Hayatta başınıza gelenlerden ibaret değil midir?
  1. 1.
    +2
    Okuduğunuza pişman olmayacağınız bir hikaye ve sonunda bir kördüğüm. Beyler ş an o düğümün içindeyim ve yardımınıza ihtiyacım var. Kahvaltıdan sonra bilgisayara geçip yazmaya başlıyorum.
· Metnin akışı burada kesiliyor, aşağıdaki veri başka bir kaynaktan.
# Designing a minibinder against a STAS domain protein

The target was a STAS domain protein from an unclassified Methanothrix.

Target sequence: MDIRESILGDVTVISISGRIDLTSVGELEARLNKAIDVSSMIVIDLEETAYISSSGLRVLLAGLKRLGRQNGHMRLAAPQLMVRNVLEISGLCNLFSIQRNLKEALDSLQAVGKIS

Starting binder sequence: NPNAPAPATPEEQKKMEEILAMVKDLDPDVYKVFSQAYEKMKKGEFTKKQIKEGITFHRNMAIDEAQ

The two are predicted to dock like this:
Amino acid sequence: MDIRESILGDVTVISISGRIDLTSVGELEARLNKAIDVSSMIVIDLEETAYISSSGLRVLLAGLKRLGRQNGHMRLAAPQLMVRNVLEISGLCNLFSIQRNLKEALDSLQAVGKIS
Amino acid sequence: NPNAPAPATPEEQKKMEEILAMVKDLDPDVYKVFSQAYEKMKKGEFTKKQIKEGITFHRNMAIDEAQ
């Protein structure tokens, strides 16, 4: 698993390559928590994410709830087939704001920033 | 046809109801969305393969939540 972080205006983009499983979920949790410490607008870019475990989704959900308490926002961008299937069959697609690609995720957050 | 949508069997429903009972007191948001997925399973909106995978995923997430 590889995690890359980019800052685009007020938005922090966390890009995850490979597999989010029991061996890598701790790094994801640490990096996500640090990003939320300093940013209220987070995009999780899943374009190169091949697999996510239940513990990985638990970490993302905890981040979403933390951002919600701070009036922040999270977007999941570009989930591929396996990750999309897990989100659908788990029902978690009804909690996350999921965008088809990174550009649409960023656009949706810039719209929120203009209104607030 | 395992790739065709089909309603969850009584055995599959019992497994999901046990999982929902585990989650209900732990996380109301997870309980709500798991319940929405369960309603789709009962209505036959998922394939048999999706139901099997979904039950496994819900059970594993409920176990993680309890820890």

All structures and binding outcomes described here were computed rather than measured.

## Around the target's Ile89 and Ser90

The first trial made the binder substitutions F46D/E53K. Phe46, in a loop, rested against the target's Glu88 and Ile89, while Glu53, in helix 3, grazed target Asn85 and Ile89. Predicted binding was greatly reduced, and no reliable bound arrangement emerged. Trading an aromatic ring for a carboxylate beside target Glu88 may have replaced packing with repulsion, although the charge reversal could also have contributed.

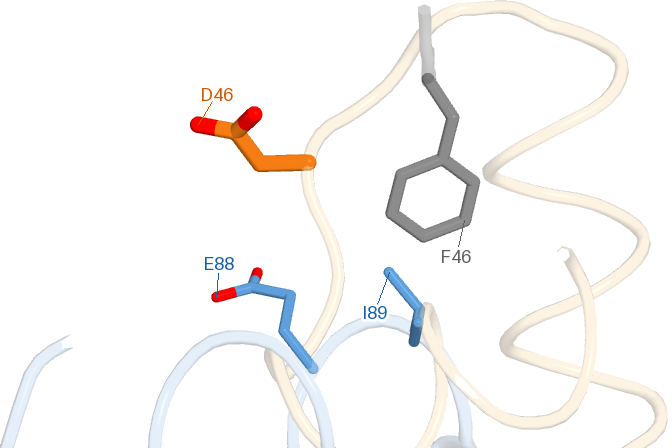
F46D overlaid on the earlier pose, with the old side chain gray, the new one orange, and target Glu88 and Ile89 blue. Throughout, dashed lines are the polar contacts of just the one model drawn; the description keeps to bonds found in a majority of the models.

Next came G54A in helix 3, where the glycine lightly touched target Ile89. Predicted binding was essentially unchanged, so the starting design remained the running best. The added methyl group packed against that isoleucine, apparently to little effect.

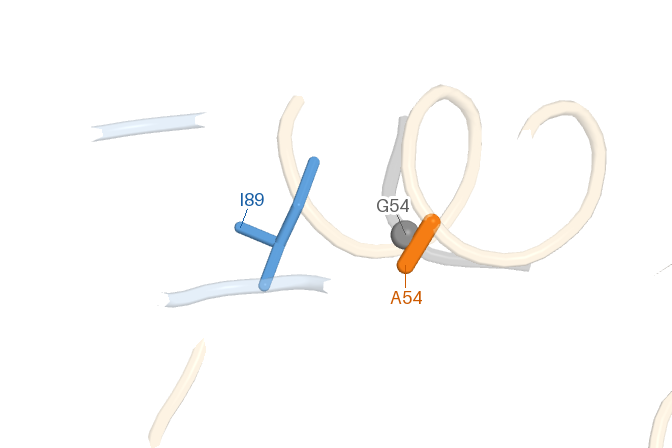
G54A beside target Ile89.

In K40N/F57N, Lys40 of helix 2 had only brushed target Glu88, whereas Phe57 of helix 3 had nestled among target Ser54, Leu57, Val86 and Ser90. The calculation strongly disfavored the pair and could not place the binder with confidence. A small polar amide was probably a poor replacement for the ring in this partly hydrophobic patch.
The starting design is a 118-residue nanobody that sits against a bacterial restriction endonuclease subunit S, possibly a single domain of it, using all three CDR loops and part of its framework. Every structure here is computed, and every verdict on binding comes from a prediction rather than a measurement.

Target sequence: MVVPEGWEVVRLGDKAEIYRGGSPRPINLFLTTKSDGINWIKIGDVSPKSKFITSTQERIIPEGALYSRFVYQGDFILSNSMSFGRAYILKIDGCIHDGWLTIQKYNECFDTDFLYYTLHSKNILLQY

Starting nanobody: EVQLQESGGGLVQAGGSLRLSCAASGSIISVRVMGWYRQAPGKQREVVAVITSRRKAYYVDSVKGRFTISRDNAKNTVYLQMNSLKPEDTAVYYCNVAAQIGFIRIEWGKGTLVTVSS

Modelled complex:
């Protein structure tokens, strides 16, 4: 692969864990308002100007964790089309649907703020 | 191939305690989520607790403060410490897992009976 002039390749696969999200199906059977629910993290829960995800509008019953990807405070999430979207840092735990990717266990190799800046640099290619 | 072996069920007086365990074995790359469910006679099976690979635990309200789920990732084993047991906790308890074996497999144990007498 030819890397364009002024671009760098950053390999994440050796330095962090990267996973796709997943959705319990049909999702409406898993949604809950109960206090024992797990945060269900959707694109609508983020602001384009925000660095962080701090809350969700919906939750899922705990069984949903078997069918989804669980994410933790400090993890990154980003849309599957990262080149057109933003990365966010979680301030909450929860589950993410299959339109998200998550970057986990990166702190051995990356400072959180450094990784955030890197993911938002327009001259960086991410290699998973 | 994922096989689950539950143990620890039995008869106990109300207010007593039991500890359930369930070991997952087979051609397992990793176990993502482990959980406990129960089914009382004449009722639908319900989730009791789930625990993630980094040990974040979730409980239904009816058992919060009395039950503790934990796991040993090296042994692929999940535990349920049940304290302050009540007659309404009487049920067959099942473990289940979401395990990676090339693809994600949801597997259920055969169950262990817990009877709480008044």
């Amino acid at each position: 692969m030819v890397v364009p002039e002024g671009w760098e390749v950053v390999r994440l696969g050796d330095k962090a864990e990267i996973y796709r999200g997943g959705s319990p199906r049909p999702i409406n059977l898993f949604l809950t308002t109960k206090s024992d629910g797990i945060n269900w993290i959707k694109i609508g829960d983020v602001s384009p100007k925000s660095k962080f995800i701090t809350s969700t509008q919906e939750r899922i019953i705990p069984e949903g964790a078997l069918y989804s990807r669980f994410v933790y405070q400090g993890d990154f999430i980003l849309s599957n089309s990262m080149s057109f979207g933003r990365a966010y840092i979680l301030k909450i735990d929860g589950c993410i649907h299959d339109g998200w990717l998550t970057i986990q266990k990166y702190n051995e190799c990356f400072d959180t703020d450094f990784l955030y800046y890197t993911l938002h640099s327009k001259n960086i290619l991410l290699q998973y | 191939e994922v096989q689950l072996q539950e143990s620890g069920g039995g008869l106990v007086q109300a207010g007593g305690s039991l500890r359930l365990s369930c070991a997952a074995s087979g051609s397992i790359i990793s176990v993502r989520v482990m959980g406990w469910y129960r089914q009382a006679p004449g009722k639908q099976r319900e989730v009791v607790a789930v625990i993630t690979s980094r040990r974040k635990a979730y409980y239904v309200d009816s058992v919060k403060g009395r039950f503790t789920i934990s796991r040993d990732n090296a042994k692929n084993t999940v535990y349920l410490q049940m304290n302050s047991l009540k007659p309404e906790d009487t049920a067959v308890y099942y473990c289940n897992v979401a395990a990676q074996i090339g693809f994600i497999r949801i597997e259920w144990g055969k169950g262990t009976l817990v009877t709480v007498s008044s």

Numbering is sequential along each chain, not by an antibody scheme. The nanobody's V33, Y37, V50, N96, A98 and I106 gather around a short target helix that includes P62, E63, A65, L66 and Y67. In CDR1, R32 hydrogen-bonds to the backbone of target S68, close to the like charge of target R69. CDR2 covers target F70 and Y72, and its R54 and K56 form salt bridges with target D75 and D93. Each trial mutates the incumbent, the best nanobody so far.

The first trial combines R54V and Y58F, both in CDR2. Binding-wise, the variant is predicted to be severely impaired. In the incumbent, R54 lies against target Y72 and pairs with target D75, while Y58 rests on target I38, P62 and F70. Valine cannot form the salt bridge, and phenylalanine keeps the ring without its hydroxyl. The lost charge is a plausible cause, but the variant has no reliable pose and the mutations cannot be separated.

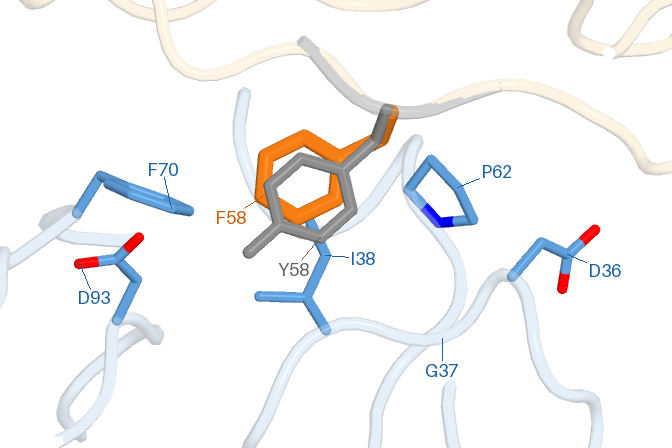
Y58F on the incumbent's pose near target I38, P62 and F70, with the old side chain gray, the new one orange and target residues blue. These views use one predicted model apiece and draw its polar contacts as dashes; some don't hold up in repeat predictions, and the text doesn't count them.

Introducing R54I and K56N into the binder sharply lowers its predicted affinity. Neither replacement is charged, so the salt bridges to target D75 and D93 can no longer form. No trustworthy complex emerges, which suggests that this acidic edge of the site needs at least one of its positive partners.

Görüşmek üzere takipte kalın
    ···
  1. 2.
    +1
    sadece akıl verecekler gelsin anlatıyorum
    ···
  2. 3.
    0
    Rez panpa
    ···
  3. 4.
    0
    akıl vermiycem kalabalık yapmaya geldim başlık tutarsa giberticem uzun şeylerle
    ···
  4. 5.
    0
    tutmaz ama reserved.
    ···
  5. 6.
    0
    Akıl almaya sözlüğe gelmiş sanki aristoteles tarikatiyiz amina koyayim. gibtir git.
    ···
  6. 7.
    0
    sıkıntıdayım çok alçak hissediyorum ama geçmişimiz geliyor aklıma yapacaklarımdan gurur duyuyorum

    beyler başımda bir kızgın bal arısı..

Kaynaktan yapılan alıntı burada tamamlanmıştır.